Mensch v Calogero 2023 NY Slip Op 33648(U) October 17, 2023
Supreme Court, New York County Docket Number: Index No. 155795/2022
Judge: Dakota D. Ramseur demonstrates the extreme danger matrimonial litigants are subjected to in a settlement allocution when they are asked the simple question by the judge: “Are you satisfied with the work of your attorney?”
When they (as they are always coached to do) say “Yes”, they have given up almost all rights to sue their attorney, even when it is later discovered, for example, that the attorney missed a multi-million dollar tax refund which should have been awarded to the litigant. Would a surgery patient be stripped of the right to sue if they were asked after waking up, “Are you satisfied with your surgeon?”
“In 2017, plaintiff retained Calogero, Clair, and their law firm, Cohen, Clair, Lans,
Griefer, Thorpe, and Rottenstreich LLP, to represent her in a divorce proceeding against her exhusband in an action brought in New York Supreme Court, New York County. (Peter Mensch v Louise Mensch, NYSCEF index no. 309381/2017.) Thereafter, plaintiff and her former husband reached a settlement agreement in July 2019, which this Court entered pursuant to a so-ordered stipulation. After settling, plaintiff alleges that she discovered certain state and federal income tax overpayments, totaling approximately $1.1 million, made from accounts that were part of the marital estate.
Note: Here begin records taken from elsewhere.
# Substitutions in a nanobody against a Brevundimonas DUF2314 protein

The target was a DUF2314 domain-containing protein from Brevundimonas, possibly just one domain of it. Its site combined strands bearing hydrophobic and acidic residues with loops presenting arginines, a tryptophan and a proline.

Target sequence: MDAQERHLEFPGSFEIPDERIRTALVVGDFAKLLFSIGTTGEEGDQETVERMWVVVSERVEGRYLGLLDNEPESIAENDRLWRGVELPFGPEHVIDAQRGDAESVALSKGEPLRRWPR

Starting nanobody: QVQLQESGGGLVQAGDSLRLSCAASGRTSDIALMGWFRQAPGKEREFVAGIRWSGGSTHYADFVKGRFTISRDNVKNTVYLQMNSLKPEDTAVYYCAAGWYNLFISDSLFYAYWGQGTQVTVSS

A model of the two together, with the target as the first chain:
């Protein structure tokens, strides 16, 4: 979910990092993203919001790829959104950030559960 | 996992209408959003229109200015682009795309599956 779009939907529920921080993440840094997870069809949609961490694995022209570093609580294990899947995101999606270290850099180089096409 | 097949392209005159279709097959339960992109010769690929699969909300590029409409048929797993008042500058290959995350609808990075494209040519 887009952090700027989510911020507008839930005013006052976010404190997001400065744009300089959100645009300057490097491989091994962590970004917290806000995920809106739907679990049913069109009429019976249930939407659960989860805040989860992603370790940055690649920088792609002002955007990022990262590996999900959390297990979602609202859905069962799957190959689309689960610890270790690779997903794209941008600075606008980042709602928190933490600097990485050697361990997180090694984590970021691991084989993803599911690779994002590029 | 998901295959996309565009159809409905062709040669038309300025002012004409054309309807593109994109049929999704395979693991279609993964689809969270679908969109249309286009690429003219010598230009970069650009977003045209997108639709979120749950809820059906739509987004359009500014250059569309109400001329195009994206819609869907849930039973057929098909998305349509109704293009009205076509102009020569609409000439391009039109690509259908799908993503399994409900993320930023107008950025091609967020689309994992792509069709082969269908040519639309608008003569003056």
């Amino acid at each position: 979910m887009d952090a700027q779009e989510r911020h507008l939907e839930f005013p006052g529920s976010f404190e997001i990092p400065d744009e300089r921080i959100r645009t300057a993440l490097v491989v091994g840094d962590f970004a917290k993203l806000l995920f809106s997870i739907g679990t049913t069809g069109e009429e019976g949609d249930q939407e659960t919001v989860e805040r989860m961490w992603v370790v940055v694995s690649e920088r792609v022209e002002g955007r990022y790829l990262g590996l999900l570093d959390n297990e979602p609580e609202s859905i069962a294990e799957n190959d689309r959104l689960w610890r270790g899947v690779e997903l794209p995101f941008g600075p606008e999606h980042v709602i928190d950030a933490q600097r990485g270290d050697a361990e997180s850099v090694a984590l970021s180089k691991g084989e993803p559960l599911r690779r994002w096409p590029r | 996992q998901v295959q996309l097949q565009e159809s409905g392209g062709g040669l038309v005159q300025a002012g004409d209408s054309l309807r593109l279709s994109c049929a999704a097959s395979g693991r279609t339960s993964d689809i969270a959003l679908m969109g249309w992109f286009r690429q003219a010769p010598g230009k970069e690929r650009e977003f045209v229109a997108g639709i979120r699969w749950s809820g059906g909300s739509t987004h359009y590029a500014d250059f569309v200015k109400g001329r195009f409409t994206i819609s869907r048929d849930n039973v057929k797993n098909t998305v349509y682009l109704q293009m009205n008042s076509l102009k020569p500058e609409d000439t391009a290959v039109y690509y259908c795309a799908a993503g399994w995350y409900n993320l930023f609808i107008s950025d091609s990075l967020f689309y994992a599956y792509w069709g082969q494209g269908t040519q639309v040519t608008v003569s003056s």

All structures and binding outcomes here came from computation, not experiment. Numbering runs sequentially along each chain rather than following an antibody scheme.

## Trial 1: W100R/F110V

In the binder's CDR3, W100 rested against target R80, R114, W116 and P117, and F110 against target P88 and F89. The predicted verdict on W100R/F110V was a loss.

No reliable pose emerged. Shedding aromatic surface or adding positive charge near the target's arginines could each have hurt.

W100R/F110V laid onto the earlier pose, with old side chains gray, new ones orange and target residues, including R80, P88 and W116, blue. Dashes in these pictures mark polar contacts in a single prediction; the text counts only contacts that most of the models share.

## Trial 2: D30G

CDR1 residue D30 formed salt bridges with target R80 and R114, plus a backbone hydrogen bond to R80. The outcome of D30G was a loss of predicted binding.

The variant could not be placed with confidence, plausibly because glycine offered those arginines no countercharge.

She then commenced the instant action against defendants, alleging (1) they committed legal malpractice by failing to discover the tax refunds to which she was entitled in the divorce proceeding, and (2) defendants breached the terms of the retainer agreement that required them “to provide adequate advisory services to assist her in the negotiation of the division of her marital estate.” (NYSCEF doc. no. 1 at ,i 34-38, complaint; NYSCEF doc. no. 16 at 1, retainer agreement [ specifying that defendants “will explain to you the laws pertinent to your situation, available options and the attendant risks.”])”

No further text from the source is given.